* _About this task_:
Find each line of the entries with the string "structures", please, and copy it.

* _Data for processing_:
□ □ □ □ □

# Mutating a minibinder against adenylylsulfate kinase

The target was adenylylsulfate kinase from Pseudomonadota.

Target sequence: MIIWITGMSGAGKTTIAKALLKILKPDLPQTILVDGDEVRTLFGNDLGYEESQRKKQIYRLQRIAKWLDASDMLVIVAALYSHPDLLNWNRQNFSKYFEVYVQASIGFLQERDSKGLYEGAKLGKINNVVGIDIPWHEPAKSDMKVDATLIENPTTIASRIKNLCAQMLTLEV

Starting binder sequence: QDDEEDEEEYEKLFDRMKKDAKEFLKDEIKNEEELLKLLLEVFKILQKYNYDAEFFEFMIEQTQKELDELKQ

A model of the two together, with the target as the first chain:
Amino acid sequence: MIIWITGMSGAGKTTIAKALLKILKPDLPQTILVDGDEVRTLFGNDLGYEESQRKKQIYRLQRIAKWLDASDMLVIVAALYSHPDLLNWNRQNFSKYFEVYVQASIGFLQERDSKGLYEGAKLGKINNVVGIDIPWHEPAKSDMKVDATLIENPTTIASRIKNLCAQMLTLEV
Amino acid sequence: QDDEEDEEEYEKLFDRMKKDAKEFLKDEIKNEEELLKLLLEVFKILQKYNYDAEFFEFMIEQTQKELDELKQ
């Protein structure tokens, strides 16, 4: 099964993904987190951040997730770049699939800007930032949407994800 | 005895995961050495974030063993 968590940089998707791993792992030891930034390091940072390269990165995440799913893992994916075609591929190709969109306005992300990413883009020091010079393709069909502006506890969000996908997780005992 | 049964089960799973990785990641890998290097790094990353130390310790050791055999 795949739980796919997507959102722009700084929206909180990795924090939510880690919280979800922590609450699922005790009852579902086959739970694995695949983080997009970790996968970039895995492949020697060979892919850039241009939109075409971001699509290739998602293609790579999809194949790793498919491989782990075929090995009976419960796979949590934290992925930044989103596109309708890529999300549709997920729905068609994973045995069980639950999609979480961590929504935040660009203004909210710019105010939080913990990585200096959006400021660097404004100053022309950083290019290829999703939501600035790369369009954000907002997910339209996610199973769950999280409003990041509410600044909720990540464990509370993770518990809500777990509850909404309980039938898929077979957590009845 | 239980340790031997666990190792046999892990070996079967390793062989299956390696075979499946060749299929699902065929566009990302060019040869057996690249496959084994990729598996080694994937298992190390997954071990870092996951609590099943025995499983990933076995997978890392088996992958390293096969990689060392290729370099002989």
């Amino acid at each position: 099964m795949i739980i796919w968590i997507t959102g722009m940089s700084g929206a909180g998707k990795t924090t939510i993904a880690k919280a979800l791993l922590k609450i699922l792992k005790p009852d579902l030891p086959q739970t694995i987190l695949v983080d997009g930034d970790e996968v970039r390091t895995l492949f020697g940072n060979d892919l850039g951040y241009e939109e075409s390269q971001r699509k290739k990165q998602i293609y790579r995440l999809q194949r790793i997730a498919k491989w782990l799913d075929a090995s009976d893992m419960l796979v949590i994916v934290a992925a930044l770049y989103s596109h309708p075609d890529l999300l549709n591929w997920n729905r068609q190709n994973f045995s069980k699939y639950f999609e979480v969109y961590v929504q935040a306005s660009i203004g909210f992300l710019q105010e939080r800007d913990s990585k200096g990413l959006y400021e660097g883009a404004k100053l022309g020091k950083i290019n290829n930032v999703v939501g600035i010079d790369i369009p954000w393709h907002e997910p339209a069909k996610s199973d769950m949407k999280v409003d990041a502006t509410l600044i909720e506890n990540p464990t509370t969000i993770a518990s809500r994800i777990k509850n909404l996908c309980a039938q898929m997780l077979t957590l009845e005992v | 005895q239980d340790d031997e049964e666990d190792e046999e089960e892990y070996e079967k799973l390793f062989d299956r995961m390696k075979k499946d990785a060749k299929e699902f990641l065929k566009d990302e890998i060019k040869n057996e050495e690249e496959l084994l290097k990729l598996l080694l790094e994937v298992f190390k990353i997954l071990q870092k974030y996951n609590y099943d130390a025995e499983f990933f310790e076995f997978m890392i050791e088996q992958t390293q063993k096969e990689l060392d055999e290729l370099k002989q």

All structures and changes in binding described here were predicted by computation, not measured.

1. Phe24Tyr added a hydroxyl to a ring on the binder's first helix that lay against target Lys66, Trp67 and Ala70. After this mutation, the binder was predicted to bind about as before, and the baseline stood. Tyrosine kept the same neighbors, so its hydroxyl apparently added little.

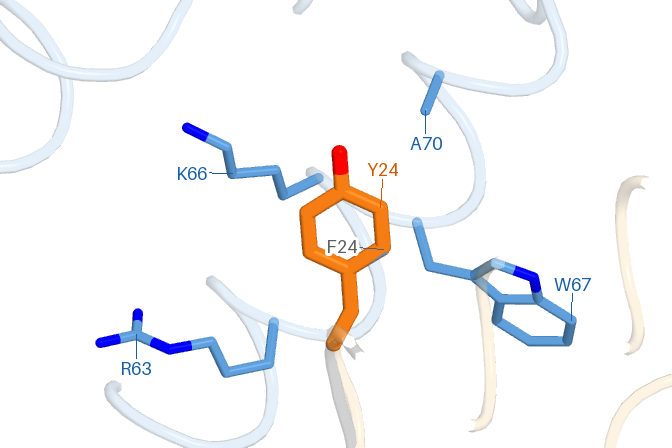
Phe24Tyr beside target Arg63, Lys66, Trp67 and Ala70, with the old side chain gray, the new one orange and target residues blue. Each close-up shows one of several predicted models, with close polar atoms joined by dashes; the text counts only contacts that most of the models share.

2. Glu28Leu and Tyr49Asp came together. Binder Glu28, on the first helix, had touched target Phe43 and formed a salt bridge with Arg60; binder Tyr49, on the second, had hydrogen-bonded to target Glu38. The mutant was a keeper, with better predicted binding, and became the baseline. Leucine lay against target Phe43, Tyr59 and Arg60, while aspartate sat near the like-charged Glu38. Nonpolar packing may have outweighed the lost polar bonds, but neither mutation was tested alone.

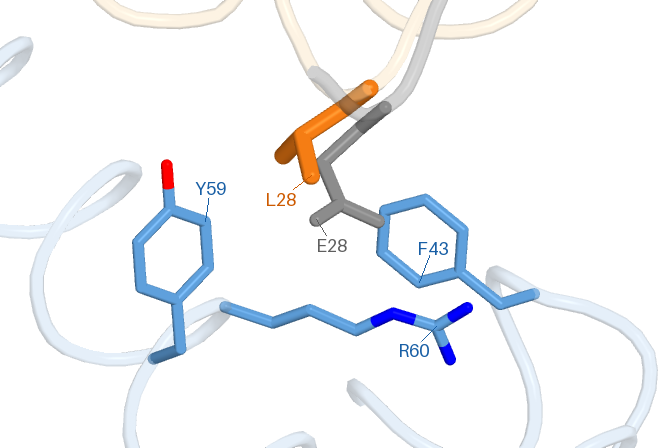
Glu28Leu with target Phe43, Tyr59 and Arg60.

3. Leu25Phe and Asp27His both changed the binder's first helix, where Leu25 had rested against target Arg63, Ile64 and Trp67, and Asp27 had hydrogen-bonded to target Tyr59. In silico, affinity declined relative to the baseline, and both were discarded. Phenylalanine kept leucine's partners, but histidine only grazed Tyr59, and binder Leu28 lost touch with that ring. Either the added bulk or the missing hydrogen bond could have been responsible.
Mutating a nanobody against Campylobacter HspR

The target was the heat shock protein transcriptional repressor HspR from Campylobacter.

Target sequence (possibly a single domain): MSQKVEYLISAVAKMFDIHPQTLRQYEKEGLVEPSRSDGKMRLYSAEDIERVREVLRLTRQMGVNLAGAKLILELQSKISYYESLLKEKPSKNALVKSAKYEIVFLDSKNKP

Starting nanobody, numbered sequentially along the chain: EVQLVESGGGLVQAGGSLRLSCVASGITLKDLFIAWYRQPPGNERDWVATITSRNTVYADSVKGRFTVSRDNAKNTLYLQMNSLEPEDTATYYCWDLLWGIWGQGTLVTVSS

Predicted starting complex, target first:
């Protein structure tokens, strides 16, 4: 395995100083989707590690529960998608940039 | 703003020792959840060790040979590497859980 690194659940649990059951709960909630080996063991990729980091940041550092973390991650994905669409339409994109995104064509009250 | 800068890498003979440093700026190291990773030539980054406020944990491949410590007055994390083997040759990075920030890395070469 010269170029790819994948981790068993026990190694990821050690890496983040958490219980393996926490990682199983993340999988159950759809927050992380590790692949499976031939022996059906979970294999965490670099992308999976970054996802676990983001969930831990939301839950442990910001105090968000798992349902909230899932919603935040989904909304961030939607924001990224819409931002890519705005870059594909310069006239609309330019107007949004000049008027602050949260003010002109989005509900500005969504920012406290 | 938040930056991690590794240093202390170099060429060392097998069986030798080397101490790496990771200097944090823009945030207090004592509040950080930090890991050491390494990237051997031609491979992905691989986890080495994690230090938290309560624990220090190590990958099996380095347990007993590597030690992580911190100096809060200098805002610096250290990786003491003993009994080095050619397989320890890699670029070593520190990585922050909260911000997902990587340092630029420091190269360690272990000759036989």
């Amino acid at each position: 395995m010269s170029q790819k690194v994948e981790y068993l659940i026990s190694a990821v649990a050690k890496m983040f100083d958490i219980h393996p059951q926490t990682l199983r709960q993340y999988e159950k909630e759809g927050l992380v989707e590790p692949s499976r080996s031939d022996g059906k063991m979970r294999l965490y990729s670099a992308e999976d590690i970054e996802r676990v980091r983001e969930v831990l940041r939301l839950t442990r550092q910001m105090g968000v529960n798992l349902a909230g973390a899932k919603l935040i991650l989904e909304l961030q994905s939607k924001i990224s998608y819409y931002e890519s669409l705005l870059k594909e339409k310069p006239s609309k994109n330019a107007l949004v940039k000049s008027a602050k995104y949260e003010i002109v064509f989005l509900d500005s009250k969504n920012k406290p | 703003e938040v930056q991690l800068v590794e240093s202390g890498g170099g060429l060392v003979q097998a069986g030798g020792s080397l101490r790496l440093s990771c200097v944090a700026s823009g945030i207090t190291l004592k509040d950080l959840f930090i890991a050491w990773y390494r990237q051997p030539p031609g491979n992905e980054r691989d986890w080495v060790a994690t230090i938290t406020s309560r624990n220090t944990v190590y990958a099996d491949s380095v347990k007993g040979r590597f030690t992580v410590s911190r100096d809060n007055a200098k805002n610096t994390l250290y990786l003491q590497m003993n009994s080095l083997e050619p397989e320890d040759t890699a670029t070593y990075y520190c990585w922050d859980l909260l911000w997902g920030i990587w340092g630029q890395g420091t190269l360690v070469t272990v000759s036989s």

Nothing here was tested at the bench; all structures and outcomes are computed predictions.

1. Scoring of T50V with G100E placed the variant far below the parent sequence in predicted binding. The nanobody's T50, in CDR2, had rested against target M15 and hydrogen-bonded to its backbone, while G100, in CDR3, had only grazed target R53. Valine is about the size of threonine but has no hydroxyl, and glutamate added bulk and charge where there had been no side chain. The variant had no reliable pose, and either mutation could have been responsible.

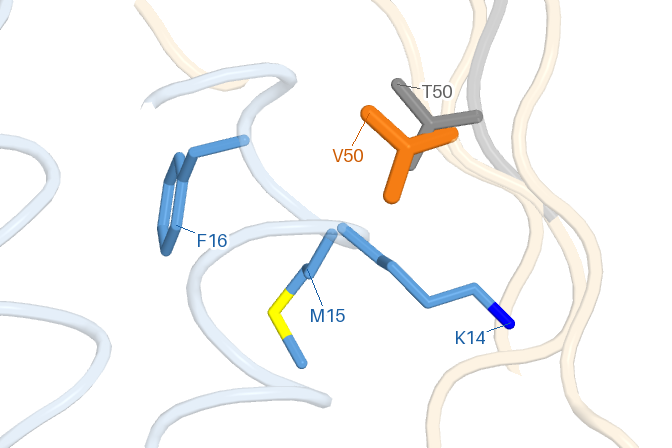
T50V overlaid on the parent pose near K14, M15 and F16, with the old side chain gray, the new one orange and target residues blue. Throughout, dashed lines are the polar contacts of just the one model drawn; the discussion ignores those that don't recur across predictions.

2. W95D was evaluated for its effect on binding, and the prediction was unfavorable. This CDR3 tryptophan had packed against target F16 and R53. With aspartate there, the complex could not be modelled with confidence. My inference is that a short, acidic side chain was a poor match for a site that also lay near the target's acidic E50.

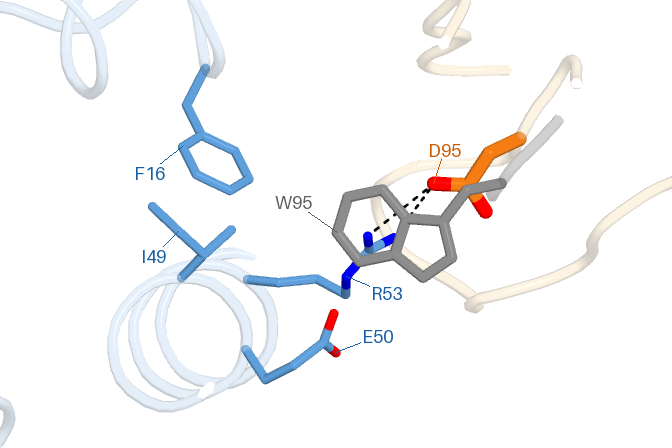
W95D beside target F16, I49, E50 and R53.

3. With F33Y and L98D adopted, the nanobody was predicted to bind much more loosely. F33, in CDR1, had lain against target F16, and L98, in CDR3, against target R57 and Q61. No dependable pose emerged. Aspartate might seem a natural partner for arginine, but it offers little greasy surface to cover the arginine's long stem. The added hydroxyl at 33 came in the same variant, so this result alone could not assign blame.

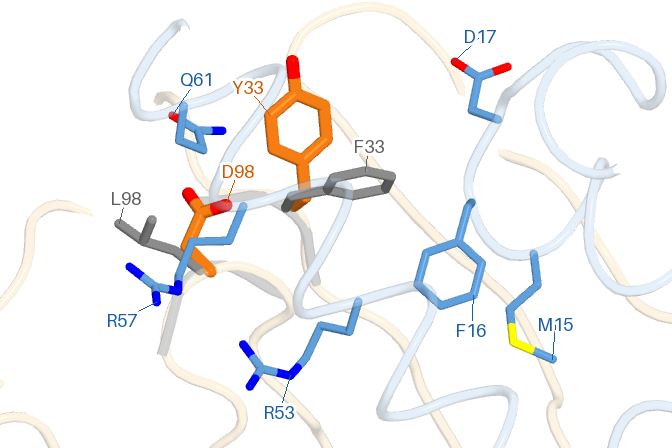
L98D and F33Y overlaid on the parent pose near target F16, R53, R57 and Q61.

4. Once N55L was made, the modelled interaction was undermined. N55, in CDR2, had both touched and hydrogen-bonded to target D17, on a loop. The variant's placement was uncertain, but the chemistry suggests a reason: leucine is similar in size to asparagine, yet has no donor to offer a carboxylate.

□ □ □ □ □

* _Solution below_:
All structures and changes in binding described here were predicted by computation, not measured.
Nothing here was tested at the bench; all structures and outcomes are computed predictions.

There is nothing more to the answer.